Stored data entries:
= Beginning of Section =

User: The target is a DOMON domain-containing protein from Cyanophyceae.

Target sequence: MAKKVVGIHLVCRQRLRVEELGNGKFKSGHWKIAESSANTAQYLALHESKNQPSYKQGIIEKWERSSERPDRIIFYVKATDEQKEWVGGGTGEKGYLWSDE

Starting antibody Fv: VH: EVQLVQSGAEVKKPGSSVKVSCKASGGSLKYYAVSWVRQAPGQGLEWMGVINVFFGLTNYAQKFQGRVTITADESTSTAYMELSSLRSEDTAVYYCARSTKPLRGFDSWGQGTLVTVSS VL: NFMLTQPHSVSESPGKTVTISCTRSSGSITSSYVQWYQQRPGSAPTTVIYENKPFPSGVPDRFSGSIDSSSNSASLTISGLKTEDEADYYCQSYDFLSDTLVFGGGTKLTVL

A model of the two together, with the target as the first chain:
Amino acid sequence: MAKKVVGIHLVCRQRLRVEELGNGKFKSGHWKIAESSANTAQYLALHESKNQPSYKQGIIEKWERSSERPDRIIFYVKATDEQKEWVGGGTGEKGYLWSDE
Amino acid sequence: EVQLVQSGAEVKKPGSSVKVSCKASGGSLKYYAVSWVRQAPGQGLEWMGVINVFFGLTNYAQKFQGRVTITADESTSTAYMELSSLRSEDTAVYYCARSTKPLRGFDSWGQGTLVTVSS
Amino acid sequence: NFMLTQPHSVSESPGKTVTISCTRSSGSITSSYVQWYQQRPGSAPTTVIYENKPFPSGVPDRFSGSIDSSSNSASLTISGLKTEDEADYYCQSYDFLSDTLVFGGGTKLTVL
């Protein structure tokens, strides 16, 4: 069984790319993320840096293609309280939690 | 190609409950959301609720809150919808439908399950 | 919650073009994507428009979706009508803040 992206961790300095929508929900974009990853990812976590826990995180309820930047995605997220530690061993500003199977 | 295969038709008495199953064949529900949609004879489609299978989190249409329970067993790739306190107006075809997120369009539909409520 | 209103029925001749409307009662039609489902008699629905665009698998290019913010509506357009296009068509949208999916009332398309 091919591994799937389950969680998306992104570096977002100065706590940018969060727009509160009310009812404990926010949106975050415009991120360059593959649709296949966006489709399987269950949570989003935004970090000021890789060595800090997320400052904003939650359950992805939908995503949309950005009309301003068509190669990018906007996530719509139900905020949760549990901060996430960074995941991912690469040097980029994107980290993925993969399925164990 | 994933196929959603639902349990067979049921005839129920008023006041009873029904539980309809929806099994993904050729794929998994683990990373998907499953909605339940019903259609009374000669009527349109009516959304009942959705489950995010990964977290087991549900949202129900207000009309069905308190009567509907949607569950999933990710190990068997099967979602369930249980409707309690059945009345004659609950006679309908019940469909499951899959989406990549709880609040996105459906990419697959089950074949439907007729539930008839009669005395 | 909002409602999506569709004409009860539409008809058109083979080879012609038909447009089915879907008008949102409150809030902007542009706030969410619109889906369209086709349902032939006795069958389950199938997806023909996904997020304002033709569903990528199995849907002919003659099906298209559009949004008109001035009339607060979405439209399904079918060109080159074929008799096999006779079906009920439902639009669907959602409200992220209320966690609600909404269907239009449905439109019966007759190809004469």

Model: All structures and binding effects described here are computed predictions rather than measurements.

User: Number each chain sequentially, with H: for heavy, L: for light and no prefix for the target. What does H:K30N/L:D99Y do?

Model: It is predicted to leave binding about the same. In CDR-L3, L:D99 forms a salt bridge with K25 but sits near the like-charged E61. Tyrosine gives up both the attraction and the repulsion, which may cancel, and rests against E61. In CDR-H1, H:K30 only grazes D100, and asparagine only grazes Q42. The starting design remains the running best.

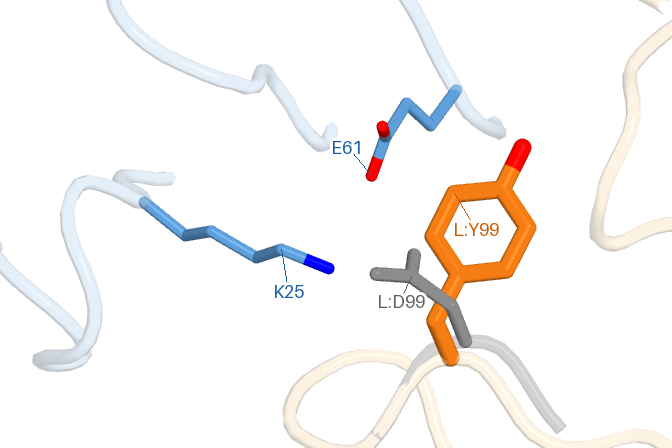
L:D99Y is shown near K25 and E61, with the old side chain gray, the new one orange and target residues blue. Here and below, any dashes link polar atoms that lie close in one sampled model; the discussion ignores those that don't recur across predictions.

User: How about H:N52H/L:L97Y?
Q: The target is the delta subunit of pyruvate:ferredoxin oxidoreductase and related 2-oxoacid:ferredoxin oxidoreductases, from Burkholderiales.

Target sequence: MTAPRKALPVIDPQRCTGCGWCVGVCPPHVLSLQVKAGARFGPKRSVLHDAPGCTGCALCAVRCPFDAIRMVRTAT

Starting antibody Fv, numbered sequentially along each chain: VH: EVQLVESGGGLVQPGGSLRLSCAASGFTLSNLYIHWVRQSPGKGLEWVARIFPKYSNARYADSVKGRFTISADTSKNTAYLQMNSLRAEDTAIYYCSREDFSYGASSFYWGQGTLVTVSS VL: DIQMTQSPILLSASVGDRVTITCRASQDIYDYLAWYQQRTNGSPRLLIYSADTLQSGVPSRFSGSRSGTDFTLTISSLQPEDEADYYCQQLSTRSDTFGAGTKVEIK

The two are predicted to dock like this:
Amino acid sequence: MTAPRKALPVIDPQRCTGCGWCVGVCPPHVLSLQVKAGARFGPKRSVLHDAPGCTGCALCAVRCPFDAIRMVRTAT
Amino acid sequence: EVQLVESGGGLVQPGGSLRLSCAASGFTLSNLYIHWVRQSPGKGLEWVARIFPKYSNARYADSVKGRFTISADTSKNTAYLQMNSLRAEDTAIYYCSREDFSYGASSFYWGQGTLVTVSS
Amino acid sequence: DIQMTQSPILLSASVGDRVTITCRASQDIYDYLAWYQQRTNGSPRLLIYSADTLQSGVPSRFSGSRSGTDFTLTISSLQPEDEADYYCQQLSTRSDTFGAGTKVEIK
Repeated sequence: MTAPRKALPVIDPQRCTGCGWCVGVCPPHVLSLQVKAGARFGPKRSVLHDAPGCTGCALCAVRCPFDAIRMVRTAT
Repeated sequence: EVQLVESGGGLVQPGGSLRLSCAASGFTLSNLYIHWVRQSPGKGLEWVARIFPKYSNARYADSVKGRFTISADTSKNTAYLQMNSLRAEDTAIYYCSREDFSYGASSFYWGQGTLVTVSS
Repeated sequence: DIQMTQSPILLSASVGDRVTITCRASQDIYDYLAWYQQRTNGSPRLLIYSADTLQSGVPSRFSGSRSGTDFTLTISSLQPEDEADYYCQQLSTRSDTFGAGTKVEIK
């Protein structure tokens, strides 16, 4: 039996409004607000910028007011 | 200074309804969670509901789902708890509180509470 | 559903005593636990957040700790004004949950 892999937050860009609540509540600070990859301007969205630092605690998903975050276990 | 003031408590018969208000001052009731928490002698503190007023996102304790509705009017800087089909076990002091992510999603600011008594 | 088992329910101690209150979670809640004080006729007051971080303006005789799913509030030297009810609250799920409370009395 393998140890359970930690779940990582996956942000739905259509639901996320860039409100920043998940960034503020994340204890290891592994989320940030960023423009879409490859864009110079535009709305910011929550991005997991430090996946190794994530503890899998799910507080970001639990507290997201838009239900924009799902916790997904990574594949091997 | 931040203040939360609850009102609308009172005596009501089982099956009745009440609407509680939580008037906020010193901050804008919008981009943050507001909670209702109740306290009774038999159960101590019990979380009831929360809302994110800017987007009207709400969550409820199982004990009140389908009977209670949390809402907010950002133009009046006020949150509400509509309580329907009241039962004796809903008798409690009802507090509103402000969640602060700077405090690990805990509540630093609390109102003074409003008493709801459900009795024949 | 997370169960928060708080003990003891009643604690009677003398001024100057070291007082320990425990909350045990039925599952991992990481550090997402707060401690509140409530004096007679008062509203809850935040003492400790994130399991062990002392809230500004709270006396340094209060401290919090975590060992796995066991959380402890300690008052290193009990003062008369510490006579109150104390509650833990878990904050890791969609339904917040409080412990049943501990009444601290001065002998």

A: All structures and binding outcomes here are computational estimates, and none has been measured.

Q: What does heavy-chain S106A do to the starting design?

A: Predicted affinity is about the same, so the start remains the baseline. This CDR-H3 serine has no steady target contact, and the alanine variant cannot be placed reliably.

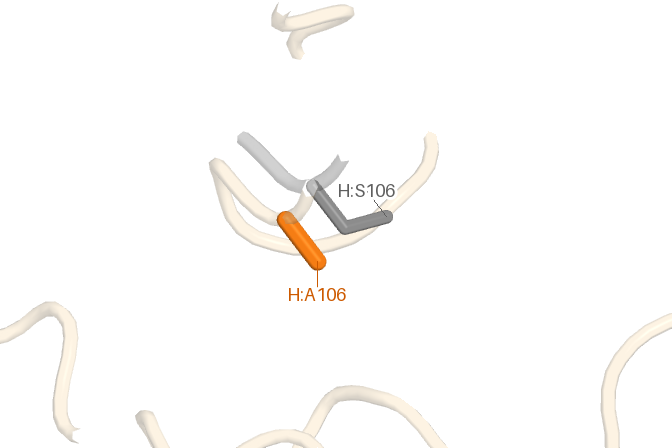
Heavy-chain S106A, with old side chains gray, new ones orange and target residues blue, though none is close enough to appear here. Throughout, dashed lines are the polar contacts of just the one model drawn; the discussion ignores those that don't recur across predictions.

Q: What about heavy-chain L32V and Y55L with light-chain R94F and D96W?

= End of Section =

Exercise details - Which lines above include the word "does"? Return each one.

Result below -
User: Number each chain sequentially, with H: for heavy, L: for light and no prefix for the target. What does H:K30N/L:D99Y do?
Q: What does heavy-chain S106A do to the starting design?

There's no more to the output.